Butcher blocks should be finished regularly with a mineral oil and a beeswax
coating to maintain their beauty and keep the wood from warping and cracking. Modern
polyurethane and varnish finishes that are used on most furniture today should not be
used on butcher blocks. These finishes are hard and sit on the surface. Cutting on the
butcher block will break through this barrier and allow moisture into the wood.

Butcher blocks are made from natural wood and thus suffer from the effects of
moisture. Too much moisture will cause the block to swell. Too little moisture can
cause the wood to dry out and shrink, causing cracks. These problems can be avoided
by keeping standing water and moisture (such as liquids from meats) from sitting on the
surface of the block. Simply wipe the block dry when you are done.
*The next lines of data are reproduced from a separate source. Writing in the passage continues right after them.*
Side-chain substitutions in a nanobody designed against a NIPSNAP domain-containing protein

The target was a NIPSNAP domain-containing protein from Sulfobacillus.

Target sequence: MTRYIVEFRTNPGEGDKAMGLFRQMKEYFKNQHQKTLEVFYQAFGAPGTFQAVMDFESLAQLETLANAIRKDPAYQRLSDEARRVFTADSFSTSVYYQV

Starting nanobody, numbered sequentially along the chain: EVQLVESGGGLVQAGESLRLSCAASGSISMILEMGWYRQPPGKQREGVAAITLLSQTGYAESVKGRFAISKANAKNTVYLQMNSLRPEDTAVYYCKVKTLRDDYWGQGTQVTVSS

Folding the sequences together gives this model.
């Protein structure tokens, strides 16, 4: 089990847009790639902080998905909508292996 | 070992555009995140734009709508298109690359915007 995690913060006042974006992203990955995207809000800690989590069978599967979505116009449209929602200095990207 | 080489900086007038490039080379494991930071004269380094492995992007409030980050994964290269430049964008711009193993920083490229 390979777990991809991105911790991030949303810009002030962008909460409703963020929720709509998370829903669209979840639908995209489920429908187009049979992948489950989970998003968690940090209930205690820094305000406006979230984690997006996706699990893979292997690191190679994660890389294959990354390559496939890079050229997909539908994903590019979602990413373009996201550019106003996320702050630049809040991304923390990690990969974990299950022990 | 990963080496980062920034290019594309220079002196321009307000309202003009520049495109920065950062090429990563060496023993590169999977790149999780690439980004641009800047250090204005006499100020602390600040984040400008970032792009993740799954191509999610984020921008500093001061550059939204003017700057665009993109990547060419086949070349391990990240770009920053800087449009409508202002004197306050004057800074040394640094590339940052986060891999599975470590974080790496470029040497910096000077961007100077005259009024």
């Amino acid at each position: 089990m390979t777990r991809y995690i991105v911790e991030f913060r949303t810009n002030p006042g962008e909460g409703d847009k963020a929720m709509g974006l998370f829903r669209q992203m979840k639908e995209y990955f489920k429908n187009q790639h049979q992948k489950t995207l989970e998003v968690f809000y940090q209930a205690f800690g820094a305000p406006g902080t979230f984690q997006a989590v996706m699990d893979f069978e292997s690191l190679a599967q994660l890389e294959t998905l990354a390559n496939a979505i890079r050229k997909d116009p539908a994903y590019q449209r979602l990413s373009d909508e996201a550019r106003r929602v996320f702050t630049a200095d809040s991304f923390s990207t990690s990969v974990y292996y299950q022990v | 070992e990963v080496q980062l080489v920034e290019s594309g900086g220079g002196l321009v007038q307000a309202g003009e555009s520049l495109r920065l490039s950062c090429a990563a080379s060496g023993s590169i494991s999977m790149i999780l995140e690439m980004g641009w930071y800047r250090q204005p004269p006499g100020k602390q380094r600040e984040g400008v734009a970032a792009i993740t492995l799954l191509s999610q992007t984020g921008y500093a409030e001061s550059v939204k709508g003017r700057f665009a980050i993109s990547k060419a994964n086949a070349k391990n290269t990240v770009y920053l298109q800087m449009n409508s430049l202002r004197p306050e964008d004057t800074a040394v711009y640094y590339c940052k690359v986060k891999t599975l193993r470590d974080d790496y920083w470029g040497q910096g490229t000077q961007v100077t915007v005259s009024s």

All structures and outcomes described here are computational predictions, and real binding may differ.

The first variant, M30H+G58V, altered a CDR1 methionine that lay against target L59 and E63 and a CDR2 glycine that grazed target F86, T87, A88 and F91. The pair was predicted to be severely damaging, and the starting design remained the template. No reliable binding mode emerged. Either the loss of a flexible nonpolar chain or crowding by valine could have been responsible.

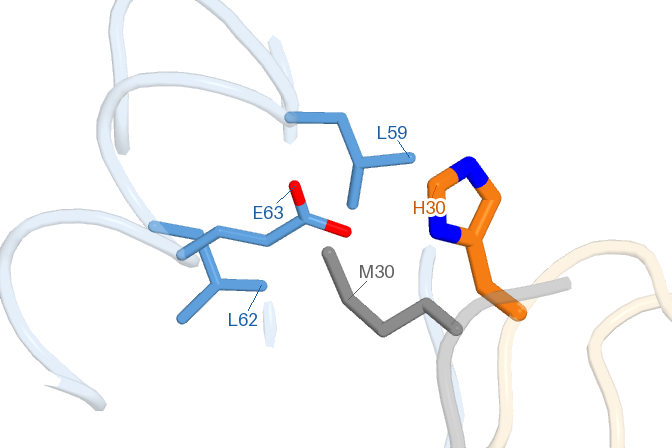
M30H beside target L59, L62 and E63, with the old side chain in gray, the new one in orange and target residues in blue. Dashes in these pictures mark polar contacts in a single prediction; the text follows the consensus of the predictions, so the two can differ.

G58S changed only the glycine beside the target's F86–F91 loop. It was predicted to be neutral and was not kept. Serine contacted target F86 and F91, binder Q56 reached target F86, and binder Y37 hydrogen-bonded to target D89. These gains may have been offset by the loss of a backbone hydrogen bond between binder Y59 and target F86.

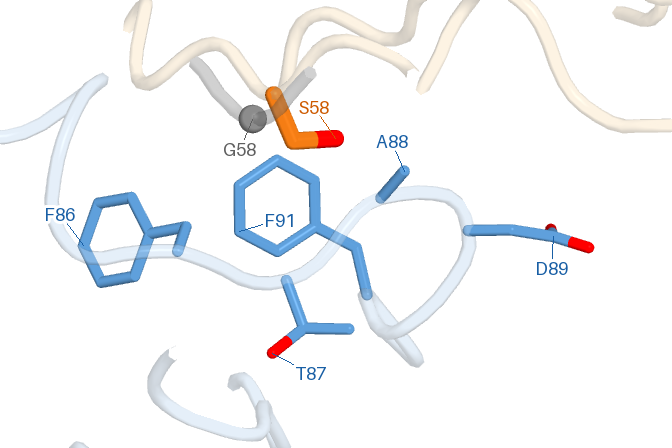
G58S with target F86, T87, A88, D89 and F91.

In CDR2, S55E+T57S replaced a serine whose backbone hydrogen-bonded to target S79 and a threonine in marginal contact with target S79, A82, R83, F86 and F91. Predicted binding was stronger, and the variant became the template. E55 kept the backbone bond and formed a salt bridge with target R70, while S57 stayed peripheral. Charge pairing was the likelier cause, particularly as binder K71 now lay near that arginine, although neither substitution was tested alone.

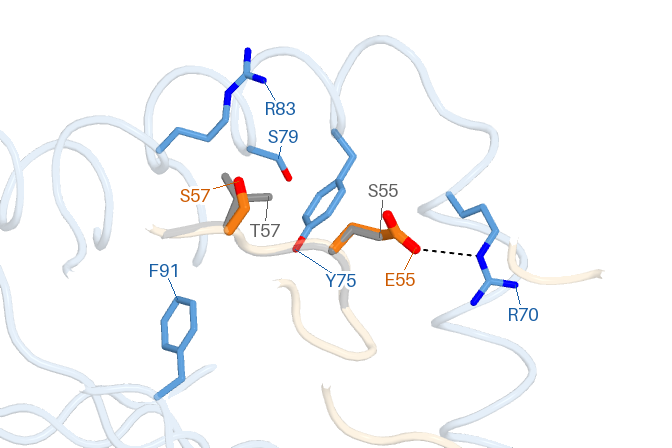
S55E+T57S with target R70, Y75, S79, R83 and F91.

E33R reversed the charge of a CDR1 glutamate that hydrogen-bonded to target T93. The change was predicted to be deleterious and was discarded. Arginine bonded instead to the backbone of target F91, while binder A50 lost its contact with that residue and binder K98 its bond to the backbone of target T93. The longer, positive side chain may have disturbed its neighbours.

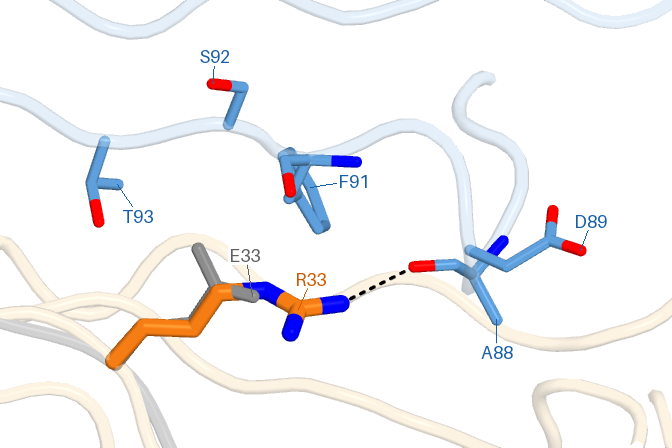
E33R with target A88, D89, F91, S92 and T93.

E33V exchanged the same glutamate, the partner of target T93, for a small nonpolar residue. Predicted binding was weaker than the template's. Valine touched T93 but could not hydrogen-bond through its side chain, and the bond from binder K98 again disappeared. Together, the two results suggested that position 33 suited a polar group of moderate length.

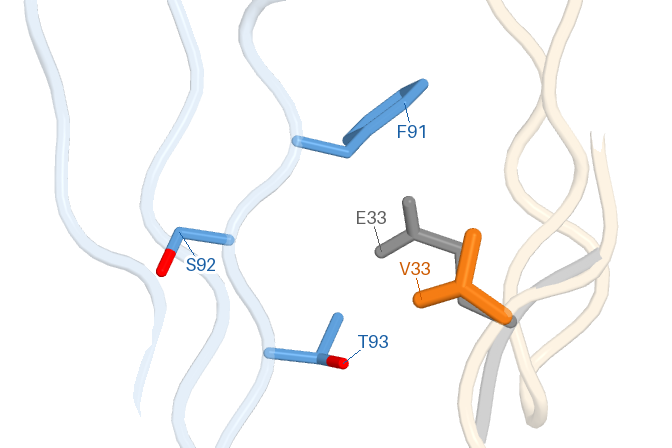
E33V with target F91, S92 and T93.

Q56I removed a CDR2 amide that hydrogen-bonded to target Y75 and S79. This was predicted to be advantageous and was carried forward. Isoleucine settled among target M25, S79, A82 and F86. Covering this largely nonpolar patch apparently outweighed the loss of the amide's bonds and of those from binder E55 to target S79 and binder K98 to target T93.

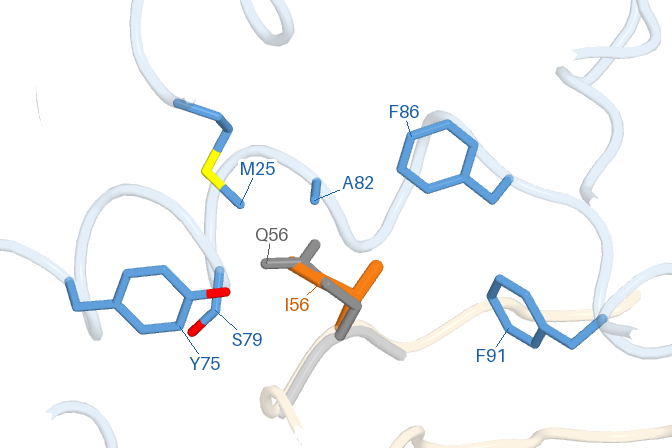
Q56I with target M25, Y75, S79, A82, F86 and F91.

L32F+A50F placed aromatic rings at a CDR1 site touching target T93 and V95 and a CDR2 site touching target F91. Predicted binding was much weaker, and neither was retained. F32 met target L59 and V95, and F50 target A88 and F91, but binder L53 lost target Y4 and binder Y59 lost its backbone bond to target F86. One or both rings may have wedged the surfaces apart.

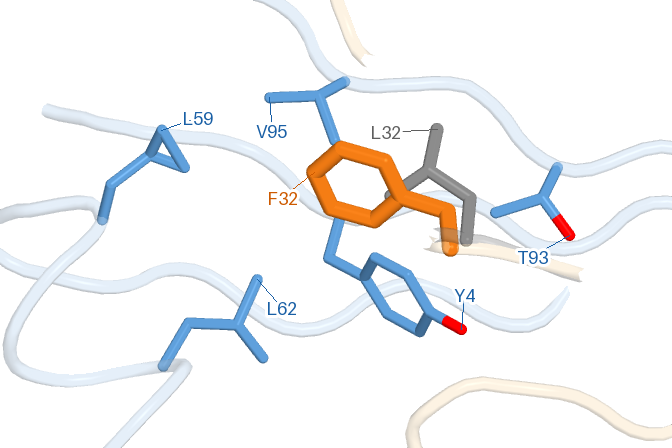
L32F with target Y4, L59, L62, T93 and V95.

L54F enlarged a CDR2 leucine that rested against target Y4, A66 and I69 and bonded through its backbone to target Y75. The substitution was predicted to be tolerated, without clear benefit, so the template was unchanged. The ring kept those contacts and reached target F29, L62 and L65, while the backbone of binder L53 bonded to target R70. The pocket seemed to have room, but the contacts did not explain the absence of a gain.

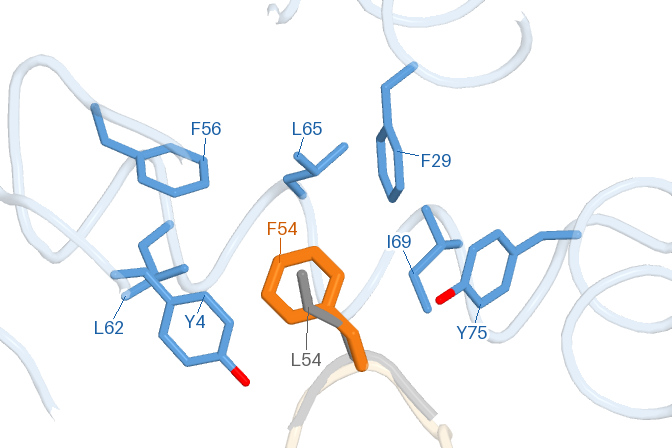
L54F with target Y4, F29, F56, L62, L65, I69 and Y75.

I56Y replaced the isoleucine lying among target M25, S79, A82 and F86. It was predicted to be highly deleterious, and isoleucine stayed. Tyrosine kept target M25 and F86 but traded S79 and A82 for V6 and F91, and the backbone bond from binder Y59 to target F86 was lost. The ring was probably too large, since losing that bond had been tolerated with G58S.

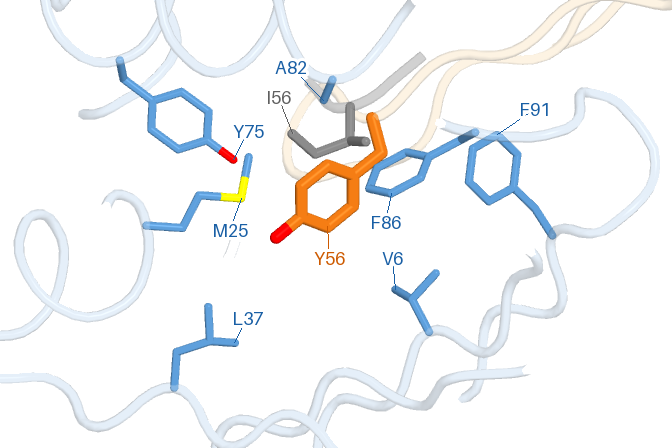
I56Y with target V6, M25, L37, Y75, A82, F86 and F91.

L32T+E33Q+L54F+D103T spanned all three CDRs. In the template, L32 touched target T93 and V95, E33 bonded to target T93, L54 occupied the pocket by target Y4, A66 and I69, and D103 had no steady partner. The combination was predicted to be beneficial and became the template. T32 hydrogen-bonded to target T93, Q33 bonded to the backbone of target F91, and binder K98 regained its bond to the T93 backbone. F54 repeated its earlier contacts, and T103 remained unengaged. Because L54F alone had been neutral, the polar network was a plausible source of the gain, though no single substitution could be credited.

Winter months bring dry air and this can cause the butcher block to lose moisture
and dry out as well. Placement of the block near a washing machine or stove can also
cause the block to dry out. Regular applications of mineral oil is the best way to ensure
your butcher block keeps from drying out. A top coat of beeswax finish not only helps to
smooth the surface, it also helps to repel water.
Sanding if Necessary

When refinishing a butcher block you may wish to sand the surface of the wood
to remove old stains, scratches and marks. Sanding can also be used to remove a
polyurethane or varnish finish that was applied by mistake. Aggressive reshaping of a
well used block is sometimes called for – that’s a bigger project, and Harbor Freight.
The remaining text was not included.